Wisconsin-based anti-abortion organization

Missionaries to the Preborn is an American anti-abortion advocacy group based in Milwaukee, Wisconsin. It was founded in 1990 by Rev. Matthew Trewhella. This organization, as visible in names and faces of their membership, is closely tied to the Faithful Soldier School of Evangelism, which is run by his son-in-law, Jason Storms.

In June 2005, the group held a nine-day campaign in Michigan, dubbed the "American Atrocity Tour". The group is known for displaying signs purporting to feature graphic photographs of aborted fetuses along roadsides, although these images are sometimes mislabeled.

Trewhella has served 14 months for blockading clinics.
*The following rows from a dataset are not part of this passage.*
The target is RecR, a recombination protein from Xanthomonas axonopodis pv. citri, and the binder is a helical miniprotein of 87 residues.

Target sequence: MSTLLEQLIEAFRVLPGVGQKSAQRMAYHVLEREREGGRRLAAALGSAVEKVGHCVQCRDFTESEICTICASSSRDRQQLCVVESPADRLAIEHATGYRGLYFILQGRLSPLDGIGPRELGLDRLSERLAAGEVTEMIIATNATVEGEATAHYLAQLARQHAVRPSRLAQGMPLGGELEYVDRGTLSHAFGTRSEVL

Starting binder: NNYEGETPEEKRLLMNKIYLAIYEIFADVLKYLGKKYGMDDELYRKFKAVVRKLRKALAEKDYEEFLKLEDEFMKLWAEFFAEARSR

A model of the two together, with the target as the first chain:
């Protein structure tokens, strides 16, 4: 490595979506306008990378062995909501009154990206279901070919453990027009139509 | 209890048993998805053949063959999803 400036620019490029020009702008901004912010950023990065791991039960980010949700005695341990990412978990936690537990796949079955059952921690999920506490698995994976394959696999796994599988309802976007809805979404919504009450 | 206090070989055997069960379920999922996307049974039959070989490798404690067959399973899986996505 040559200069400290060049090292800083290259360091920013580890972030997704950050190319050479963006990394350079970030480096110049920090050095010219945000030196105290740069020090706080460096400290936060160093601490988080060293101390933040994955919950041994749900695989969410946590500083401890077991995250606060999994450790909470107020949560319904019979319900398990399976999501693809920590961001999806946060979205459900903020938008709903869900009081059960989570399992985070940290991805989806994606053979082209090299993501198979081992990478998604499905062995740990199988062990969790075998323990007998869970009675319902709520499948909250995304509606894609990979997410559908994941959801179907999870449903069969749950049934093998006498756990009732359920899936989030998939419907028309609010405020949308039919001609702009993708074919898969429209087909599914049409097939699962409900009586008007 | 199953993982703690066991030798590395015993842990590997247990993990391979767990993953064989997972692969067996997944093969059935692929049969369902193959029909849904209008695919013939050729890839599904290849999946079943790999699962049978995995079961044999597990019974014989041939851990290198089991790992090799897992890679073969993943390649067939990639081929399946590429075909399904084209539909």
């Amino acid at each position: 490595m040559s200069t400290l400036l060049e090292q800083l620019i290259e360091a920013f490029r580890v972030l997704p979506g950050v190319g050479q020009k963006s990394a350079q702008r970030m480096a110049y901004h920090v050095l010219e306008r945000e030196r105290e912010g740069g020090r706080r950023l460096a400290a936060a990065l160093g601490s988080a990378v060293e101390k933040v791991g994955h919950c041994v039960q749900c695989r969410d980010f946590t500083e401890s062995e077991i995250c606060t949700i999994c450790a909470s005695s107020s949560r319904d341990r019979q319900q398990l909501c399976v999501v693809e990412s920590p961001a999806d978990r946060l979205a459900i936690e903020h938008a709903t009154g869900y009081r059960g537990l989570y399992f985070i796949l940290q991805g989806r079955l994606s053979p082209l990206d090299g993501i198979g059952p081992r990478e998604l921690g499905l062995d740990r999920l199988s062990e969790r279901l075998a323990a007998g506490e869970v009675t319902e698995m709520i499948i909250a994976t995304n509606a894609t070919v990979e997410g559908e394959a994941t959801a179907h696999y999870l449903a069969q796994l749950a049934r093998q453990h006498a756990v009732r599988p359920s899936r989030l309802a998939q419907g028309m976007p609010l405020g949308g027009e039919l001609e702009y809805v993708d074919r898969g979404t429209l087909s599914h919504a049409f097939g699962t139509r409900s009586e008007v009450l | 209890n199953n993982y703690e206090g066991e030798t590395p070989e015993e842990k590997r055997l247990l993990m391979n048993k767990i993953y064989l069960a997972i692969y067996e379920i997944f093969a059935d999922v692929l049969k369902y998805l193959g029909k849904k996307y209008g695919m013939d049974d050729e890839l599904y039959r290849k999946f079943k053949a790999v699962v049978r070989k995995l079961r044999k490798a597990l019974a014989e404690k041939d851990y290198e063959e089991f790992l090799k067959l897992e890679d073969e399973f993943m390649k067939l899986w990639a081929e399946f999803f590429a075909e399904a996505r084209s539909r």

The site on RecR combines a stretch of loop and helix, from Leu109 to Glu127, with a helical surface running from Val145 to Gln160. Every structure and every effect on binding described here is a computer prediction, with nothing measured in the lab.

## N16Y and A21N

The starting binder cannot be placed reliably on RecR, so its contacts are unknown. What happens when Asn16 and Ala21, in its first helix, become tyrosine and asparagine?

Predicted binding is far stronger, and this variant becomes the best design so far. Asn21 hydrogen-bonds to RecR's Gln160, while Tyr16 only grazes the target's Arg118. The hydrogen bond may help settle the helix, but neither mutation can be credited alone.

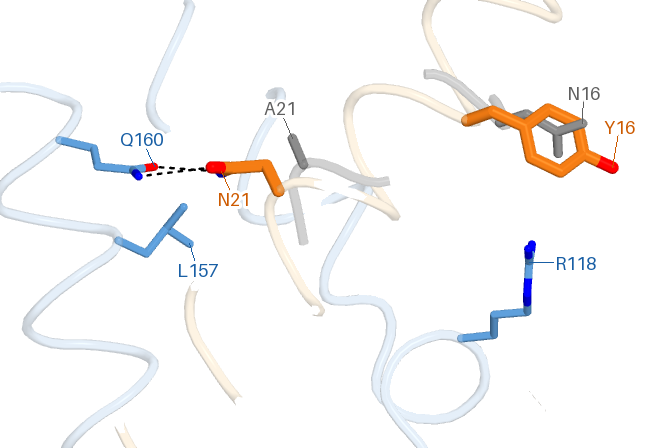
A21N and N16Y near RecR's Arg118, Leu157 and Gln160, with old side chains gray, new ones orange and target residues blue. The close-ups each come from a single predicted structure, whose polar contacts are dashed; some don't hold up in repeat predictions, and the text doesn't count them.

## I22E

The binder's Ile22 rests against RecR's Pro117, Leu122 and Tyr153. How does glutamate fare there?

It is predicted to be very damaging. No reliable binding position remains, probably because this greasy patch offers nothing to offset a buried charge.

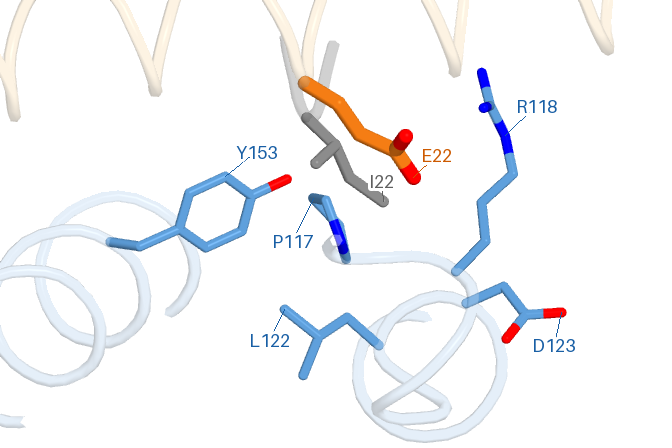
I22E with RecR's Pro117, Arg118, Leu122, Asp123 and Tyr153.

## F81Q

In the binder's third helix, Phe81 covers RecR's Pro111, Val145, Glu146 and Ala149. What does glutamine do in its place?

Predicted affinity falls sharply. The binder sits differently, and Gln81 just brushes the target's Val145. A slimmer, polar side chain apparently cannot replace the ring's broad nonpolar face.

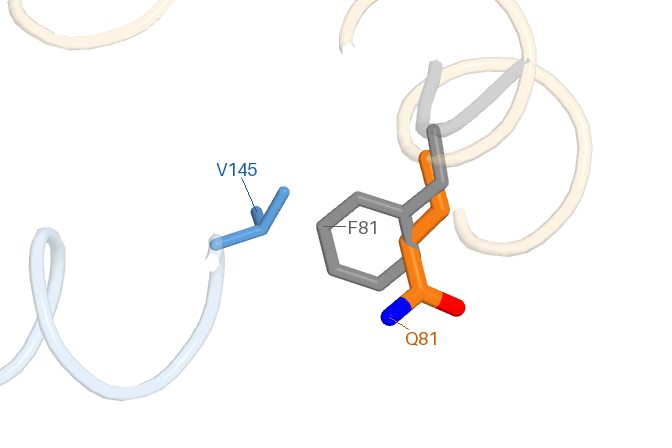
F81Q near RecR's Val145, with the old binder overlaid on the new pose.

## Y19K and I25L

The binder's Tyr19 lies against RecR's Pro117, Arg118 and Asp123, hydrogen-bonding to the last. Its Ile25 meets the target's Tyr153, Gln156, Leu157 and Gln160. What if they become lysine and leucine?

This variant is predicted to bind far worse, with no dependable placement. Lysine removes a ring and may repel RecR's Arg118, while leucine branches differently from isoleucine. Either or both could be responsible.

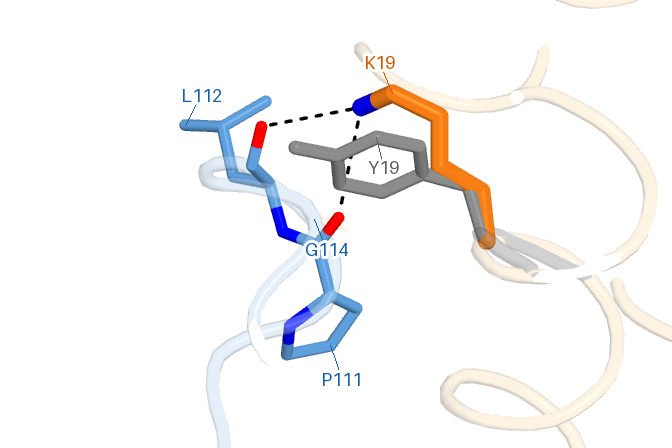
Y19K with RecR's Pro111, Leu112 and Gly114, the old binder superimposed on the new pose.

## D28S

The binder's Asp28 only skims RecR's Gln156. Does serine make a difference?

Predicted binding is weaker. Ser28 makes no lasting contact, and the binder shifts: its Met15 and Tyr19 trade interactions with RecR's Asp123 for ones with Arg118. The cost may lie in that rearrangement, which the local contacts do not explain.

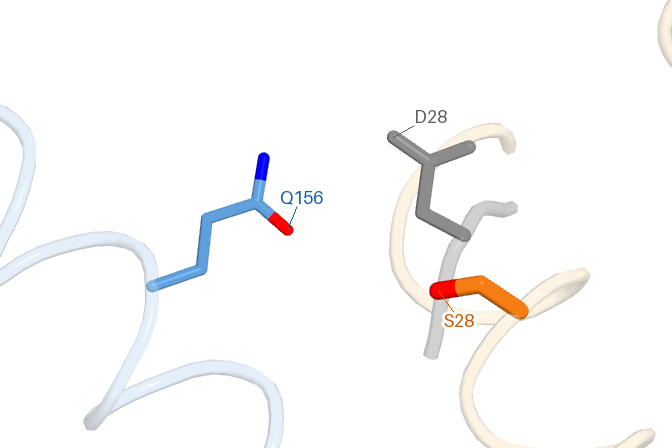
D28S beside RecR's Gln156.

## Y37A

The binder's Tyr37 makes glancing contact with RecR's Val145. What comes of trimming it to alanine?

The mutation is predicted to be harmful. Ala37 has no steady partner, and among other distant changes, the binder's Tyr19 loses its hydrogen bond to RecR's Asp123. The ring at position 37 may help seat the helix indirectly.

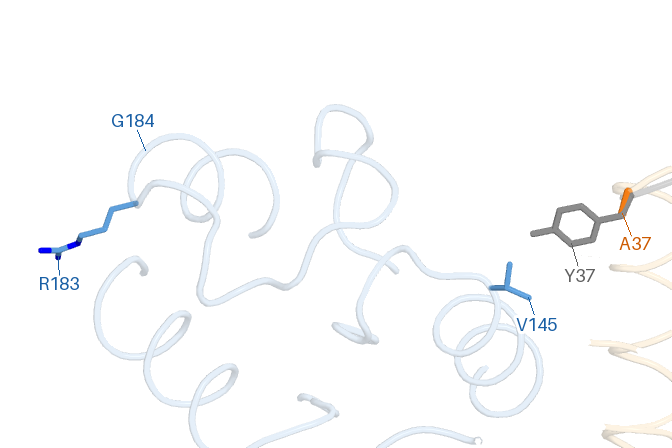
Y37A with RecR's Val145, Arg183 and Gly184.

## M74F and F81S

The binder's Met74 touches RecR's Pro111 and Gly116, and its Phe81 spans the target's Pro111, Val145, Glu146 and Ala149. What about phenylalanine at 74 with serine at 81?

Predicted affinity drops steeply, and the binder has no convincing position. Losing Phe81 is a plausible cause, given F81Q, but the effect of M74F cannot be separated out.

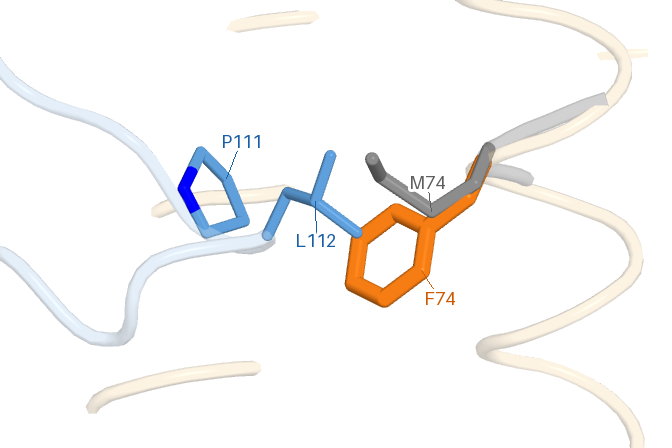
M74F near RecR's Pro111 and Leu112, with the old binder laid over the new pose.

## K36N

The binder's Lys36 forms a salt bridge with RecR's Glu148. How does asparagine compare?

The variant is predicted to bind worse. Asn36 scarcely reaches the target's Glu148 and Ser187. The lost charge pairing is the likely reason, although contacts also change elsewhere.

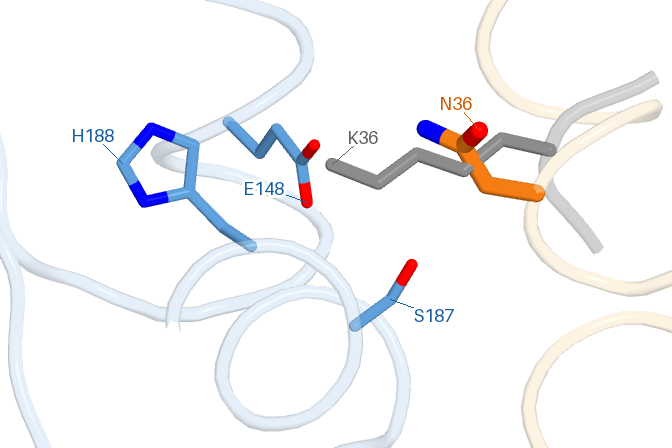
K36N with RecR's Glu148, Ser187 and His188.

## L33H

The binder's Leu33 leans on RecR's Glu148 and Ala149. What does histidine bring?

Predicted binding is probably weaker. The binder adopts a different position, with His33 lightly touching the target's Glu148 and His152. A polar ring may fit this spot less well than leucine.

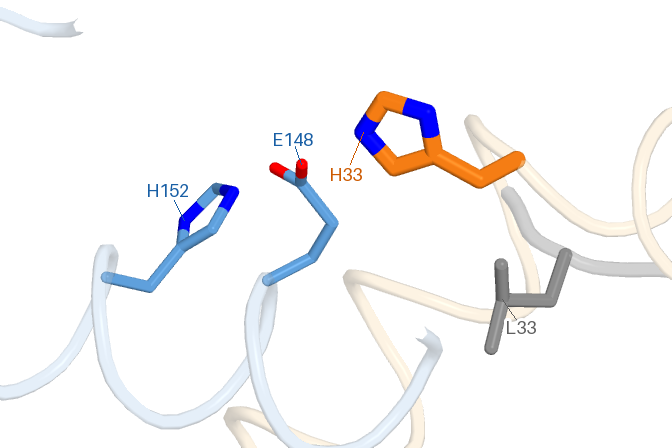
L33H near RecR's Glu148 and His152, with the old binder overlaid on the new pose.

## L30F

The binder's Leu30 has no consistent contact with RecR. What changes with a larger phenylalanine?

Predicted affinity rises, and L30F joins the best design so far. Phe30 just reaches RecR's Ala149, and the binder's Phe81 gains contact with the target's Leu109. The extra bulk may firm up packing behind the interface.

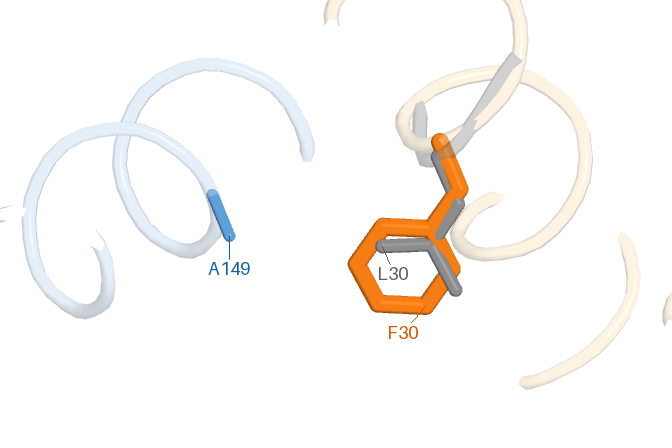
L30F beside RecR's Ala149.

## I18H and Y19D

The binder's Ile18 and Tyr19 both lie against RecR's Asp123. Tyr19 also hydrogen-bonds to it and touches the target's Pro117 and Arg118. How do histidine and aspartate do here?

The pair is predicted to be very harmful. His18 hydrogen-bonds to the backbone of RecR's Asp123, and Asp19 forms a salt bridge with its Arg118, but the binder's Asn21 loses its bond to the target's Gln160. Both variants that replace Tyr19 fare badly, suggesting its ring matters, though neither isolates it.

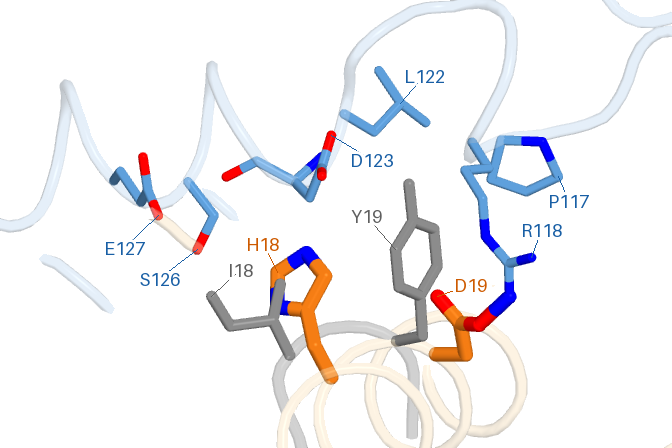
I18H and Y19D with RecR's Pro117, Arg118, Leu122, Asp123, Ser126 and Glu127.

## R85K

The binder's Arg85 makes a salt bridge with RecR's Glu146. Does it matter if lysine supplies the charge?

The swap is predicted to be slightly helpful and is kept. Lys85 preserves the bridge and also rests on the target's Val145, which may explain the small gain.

In 1994, he was a featured speaker at the U.S. Taxpayers Party convention. He has expressed non-condemnation of those involved in abortion-related violence, stating, "I don't condemn people who use force to try to protect babies, because they are human beings. And if someone uses force to try to protect those babies, it would be as if someone used force against Dr. Mengele, from Adolf Hitler's era. If someone used force against him, would I condemn the person for stopping Mengele from all the atrocities he did? No, I wouldn't condemn that person". However, he tempered these remarks by noting that he does not advocate violence.

Trewhella currently hosts a weekly television program in Milwaukee, called "In Focus."